You jolt out of a uneasy torpor to the rusty steam valve bellowing of the farmers burro which has worked itself right under your open window. You try to raise up on one arm from the sticky sheets, scratch at what feels to be welts on your face and come away with a slight handful of blood. You stumble into the bathroom, weaving along the way, and recoil in mock horror seeing this stranger in the mirror..... much akin to a wax museum figurine after a fire burned the place down: one nostril trailing a thin blood trickle, face dotted with mosquito bites, and irridescent fuzz glowing on your teeth.

In fact, EVERYTHING is sparkling, especially out on the fringes of your sight. No, this ain’t no ordinary hangover, amigo. This is the liquid devil spawn little brother of the mescaline cactus, gringo..... welcome to Oaxaca.

Why is your freaking nose bleeding though? The “silver” was pretty spicy and who could deny it’s artful presentation, sitting all pretty in that discarded old plastic pepsi bottle the latinolandia locals love to reuse for strange esoteric brews sported in the local markets. But damn, have you dissolved the divider between your nostrils? You probe with a finger and indeed it does feel pretty vacuous up inside there.

This must be what the true professionals feel like sometimes, the guys who stumble into homeless shelters with a headful of rancid mouthwash dissolving their brainpans. Oh well, consider it education. This is adventure travel, pal!!! You worked hard for this experience and you better damn well savor it.

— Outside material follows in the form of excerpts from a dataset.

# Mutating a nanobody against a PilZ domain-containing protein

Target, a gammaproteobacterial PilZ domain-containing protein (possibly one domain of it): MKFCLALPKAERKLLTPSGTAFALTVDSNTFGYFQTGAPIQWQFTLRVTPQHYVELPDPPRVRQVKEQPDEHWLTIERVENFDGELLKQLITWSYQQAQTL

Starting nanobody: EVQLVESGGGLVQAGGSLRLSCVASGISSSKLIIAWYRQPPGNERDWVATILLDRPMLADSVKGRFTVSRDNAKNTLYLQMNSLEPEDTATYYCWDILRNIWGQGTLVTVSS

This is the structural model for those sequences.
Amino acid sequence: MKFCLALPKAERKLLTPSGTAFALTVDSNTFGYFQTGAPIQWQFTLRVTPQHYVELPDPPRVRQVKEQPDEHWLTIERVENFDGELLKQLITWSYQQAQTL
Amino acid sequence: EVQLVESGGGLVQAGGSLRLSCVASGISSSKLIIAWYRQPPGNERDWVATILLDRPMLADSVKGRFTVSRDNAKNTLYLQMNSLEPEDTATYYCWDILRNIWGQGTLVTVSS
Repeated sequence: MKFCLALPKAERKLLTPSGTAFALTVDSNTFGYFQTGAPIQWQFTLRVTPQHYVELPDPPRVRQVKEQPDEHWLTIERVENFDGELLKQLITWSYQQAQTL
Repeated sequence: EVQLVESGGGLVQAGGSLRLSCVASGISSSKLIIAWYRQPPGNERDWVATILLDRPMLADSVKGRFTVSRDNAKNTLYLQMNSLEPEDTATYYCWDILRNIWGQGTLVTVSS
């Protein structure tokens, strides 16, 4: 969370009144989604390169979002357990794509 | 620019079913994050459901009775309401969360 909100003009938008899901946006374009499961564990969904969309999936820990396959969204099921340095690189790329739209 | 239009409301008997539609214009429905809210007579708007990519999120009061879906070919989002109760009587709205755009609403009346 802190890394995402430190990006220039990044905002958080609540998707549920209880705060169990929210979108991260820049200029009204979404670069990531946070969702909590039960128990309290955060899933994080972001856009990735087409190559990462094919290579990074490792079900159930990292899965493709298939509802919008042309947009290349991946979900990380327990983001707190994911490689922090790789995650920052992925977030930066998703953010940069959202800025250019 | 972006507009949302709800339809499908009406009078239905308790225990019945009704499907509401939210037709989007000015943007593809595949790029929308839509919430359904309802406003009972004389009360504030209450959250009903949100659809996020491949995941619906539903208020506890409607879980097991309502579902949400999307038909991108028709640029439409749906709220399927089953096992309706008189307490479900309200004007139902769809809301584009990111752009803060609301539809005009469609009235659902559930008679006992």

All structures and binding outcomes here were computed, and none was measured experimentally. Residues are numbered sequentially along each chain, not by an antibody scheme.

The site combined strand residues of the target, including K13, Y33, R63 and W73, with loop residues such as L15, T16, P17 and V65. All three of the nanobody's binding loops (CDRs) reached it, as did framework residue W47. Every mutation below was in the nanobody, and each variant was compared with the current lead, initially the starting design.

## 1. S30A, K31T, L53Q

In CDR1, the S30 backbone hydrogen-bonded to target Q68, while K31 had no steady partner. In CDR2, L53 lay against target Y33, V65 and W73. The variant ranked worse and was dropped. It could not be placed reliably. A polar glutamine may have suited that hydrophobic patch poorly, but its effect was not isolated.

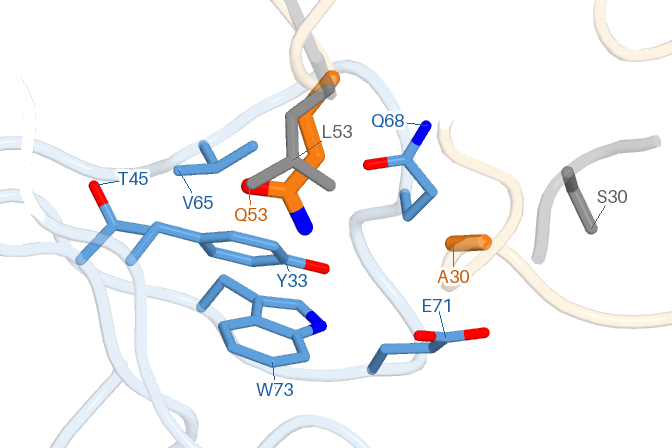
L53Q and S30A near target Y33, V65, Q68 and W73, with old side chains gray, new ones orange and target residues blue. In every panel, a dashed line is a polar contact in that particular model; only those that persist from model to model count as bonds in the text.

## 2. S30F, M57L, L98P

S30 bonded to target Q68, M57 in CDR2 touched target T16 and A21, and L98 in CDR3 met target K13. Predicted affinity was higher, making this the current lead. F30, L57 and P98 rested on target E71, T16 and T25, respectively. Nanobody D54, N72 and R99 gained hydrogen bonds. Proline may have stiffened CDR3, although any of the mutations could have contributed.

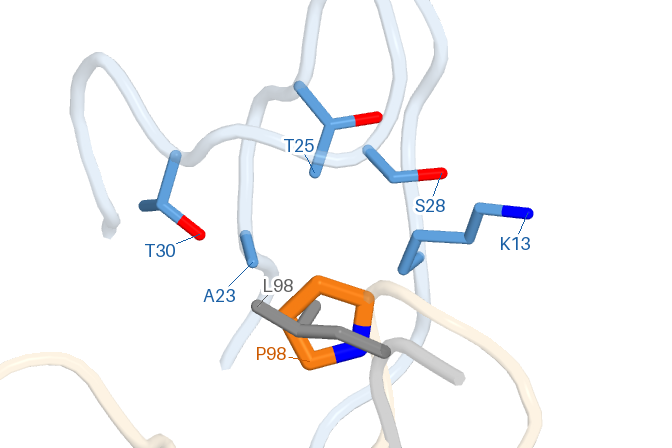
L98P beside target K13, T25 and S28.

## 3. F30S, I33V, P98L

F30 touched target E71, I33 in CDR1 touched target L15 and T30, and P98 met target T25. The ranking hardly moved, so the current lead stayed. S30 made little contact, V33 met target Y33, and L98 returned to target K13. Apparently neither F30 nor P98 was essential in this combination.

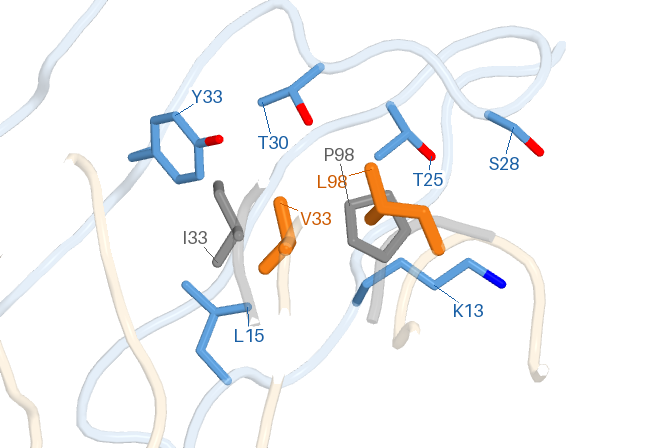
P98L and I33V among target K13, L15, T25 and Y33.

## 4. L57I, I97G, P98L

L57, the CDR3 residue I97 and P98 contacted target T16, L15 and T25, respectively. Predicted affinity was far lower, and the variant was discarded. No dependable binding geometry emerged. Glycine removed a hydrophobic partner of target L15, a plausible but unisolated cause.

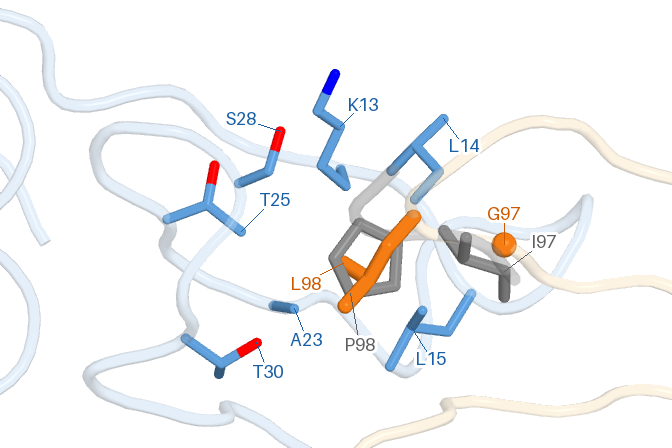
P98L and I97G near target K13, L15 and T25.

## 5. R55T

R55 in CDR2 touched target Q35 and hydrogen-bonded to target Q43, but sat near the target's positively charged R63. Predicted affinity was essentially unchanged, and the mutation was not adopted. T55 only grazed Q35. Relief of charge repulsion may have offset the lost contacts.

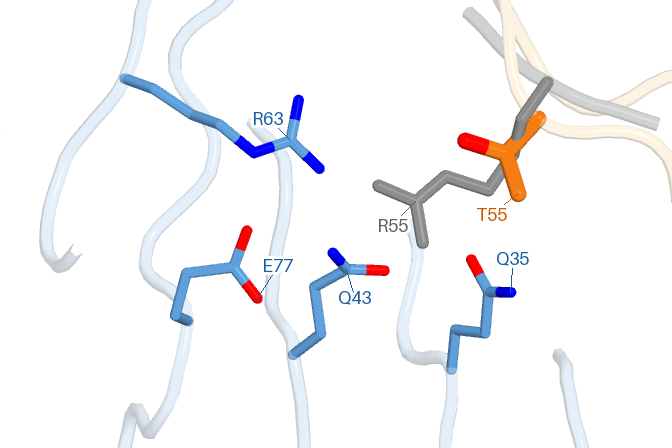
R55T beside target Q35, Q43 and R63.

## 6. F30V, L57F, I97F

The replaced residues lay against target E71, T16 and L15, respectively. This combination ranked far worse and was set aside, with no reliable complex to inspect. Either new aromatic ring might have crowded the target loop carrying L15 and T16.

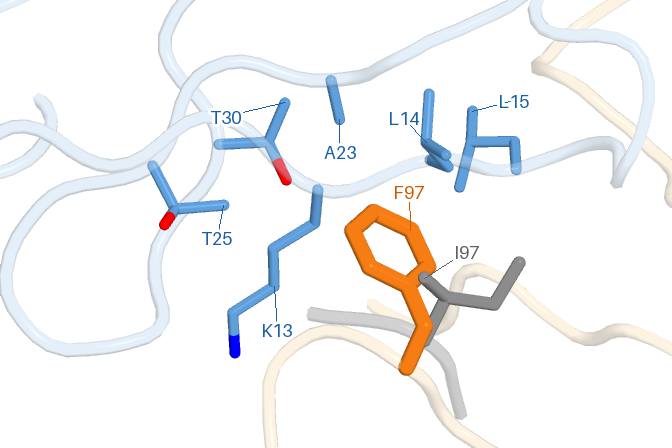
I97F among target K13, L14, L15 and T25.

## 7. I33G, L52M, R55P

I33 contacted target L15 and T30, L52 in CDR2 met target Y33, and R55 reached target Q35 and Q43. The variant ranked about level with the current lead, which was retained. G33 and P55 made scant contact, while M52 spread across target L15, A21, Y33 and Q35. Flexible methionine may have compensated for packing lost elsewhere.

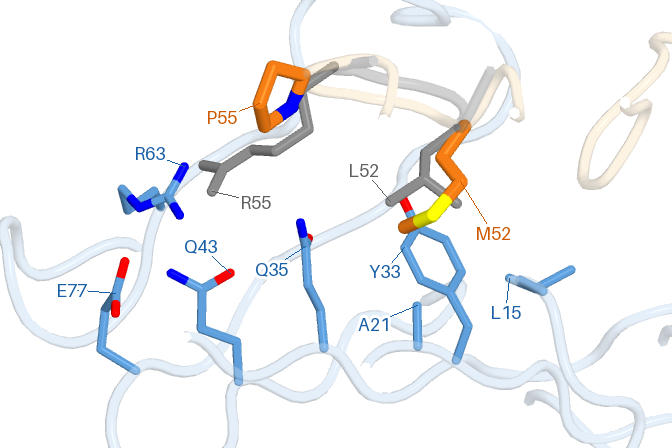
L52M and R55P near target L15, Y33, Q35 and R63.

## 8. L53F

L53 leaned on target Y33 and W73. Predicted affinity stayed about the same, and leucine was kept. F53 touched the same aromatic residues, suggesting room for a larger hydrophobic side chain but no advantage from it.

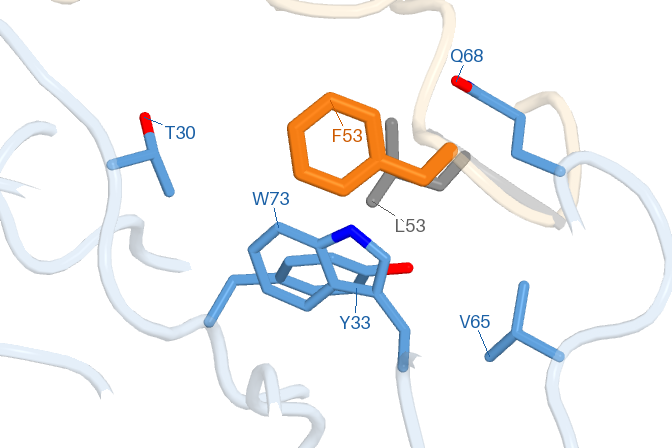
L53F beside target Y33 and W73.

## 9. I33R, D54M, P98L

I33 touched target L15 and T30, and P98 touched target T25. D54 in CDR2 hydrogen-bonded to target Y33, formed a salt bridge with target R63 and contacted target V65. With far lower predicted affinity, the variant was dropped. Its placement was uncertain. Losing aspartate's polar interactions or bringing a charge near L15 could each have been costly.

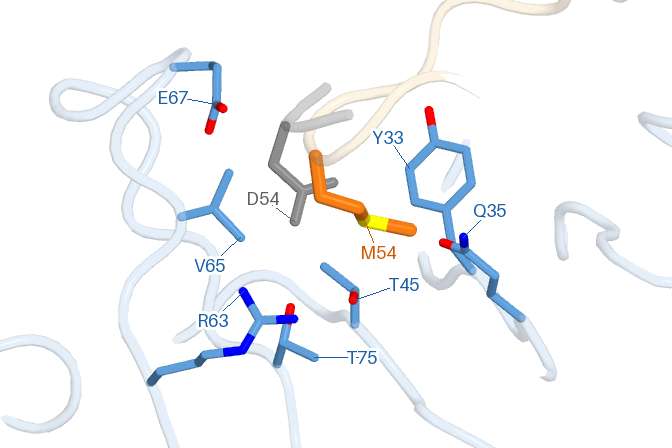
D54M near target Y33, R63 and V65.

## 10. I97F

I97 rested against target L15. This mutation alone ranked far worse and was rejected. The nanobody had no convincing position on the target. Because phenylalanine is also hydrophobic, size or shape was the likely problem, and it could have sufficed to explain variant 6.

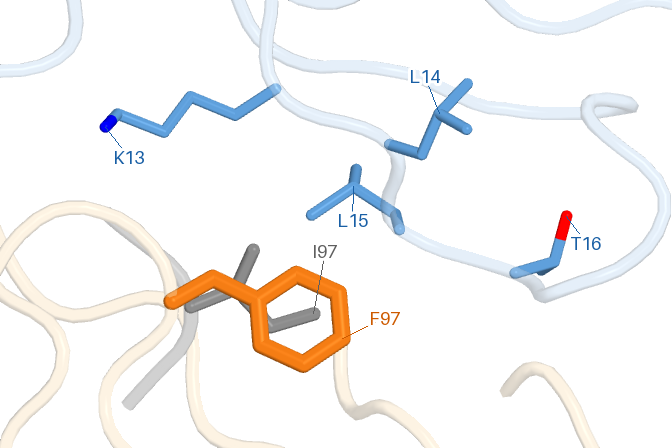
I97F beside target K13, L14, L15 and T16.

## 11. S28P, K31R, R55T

You make it back to the bed, closing the window against anymore mosquitos. Your wife is propped up on one elbow, glaring at you. Not a good sign. You can’t quite make out what she is trying to get across, her angry sign language looks like a blur. Something about it being bad enough that the locals shot off fireworks all night and you’re gonna be sorry when you get back on the web, dumbass, and thanks for all the mosquitos and other stuff bordering on incoherence. She quiets down when she sees you come in for a landing like a world war 2 crippled B-17 that’s eaten too much flak and has just one wheel down.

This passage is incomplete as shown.